### [What this task involves]
Find "Binder Gly39, in" below and begin at its line; stop after the line with "Gly39Lys near target Ile100.". Output those lines exactly, without pictures.

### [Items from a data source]
_____
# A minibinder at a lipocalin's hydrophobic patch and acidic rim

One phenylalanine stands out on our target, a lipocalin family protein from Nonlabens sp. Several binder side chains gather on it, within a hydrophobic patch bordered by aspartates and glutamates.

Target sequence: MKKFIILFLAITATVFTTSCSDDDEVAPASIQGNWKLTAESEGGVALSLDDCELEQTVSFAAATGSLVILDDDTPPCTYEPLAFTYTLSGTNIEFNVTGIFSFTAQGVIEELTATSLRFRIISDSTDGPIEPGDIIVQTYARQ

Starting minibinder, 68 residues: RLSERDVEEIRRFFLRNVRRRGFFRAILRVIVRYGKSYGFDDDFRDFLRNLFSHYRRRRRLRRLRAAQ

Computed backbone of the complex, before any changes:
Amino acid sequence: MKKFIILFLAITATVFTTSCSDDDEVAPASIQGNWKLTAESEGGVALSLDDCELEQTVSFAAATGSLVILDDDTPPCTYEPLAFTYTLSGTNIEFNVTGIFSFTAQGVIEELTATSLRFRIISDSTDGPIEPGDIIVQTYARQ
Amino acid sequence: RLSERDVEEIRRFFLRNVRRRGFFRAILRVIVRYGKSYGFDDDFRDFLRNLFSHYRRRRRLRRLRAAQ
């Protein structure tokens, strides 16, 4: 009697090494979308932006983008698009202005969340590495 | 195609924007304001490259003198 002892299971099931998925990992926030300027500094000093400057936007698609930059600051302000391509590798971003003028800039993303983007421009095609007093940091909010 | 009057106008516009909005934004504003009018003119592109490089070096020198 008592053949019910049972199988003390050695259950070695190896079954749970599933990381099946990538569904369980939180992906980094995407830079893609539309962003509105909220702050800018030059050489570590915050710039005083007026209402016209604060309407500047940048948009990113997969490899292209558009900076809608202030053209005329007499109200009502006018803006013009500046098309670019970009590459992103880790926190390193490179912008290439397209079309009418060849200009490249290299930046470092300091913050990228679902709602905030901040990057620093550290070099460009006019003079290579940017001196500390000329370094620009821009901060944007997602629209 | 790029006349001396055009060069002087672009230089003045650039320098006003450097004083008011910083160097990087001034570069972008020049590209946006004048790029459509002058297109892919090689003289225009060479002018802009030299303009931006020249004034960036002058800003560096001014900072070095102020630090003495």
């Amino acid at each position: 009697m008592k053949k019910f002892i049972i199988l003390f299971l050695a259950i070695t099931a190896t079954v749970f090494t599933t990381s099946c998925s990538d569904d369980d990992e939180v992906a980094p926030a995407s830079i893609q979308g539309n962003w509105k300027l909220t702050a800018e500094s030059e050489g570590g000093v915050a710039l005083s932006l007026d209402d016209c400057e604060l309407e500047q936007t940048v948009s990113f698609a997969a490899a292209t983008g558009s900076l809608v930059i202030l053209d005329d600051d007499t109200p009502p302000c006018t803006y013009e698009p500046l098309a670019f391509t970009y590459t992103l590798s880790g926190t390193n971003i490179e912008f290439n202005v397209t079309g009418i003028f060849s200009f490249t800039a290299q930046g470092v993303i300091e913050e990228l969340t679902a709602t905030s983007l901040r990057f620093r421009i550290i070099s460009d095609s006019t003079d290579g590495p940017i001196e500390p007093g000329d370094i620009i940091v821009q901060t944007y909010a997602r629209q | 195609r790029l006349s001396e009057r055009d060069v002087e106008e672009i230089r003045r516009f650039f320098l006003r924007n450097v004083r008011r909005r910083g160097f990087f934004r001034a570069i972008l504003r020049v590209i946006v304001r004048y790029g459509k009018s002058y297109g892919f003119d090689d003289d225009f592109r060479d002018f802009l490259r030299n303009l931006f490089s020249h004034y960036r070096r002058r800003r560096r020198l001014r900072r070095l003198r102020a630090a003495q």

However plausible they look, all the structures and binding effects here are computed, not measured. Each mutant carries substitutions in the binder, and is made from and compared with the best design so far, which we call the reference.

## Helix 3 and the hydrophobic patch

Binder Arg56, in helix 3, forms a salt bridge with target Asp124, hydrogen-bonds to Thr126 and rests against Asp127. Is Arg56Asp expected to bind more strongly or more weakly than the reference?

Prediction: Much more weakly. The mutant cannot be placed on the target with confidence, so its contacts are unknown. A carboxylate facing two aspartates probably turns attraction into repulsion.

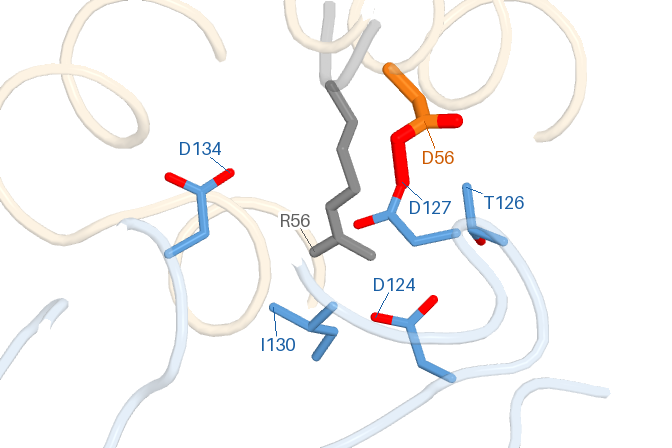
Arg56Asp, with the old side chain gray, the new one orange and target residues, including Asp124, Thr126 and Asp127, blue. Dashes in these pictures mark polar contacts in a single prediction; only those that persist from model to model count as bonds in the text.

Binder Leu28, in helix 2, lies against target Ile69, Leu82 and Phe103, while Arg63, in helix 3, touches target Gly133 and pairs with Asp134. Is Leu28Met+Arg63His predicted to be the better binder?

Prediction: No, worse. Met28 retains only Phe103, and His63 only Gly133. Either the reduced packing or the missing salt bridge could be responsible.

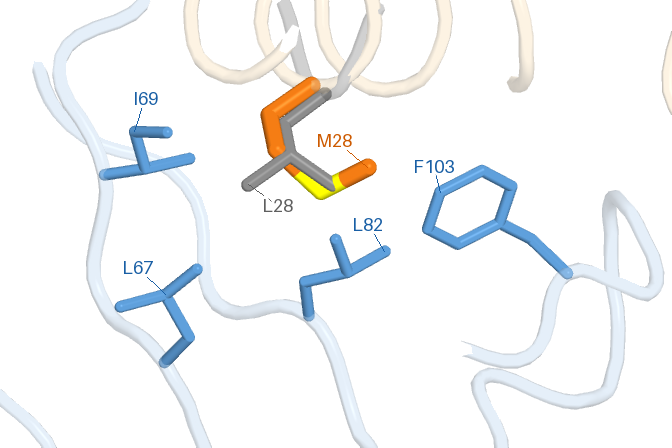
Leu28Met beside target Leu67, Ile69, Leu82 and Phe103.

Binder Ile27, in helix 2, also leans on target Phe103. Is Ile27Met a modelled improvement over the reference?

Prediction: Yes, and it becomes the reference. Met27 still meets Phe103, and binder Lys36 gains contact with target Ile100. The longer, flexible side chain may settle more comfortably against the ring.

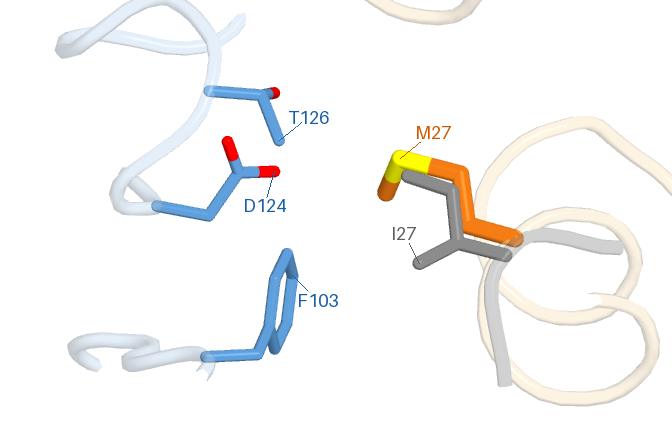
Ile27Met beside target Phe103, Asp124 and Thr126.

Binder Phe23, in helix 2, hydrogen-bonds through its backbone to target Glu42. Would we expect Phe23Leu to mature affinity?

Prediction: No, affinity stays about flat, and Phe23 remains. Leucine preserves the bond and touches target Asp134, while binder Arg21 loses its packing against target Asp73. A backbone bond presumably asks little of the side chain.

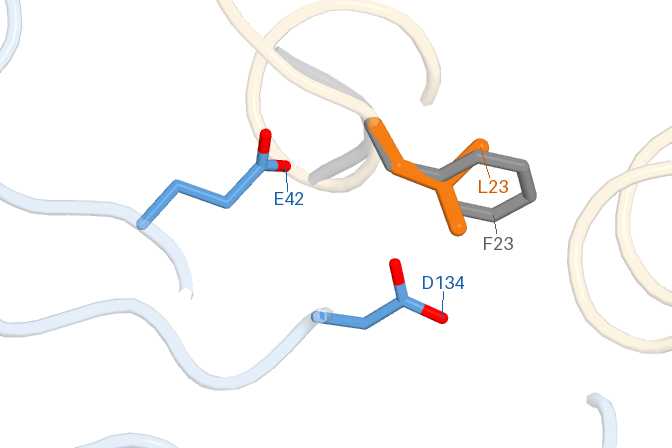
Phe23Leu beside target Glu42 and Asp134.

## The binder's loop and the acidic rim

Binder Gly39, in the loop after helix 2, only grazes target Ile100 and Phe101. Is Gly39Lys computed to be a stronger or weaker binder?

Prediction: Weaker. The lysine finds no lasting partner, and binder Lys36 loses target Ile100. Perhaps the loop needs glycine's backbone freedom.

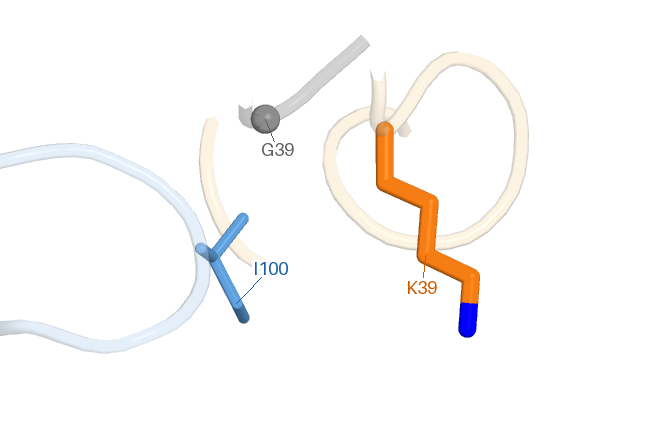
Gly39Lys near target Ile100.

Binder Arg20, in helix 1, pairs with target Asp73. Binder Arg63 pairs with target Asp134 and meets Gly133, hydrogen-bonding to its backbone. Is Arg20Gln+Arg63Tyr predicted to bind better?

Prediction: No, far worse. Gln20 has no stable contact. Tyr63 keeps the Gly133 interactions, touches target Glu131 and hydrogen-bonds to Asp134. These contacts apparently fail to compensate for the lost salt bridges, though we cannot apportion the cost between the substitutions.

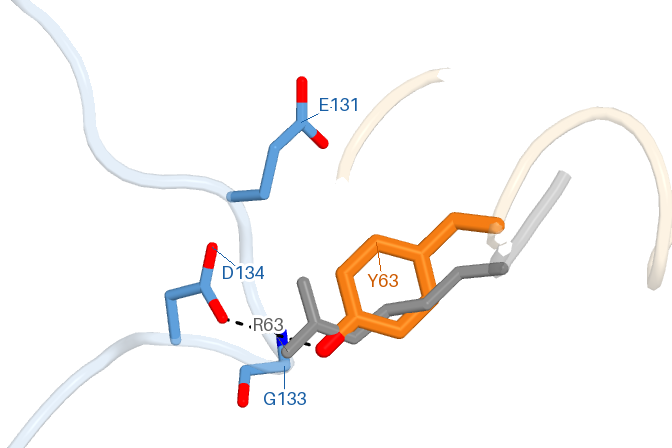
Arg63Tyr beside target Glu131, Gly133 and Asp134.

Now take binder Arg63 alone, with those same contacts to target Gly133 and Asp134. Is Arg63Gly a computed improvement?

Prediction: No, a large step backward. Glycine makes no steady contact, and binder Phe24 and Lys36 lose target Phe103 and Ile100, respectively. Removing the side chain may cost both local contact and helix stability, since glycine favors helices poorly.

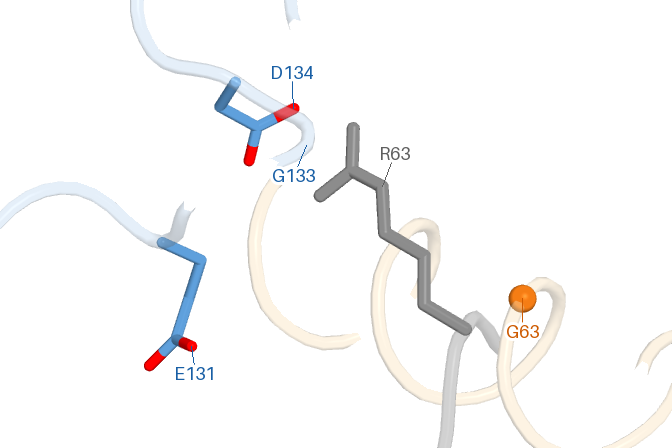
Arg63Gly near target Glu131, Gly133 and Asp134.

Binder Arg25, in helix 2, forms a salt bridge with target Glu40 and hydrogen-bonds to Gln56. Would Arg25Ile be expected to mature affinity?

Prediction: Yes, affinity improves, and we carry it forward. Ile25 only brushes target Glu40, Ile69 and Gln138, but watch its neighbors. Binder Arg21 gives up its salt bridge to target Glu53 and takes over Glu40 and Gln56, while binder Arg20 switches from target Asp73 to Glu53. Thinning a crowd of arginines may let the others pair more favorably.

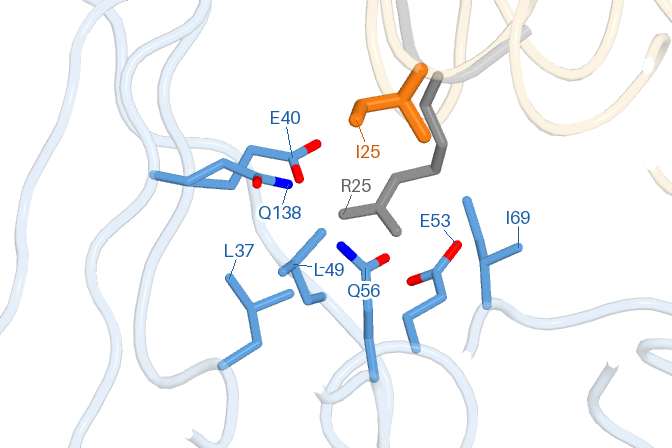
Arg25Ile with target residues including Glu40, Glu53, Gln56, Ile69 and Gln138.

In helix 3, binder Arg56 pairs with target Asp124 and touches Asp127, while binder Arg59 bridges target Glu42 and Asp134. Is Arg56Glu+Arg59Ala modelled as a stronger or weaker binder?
_____
### [Written response]
Binder Gly39, in the loop after helix 2, only grazes target Ile100 and Phe101. Is Gly39Lys computed to be a stronger or weaker binder?

Prediction: Weaker. The lysine finds no lasting partner, and binder Lys36 loses target Ile100. Perhaps the loop needs glycine's backbone freedom.

Gly39Lys near target Ile100.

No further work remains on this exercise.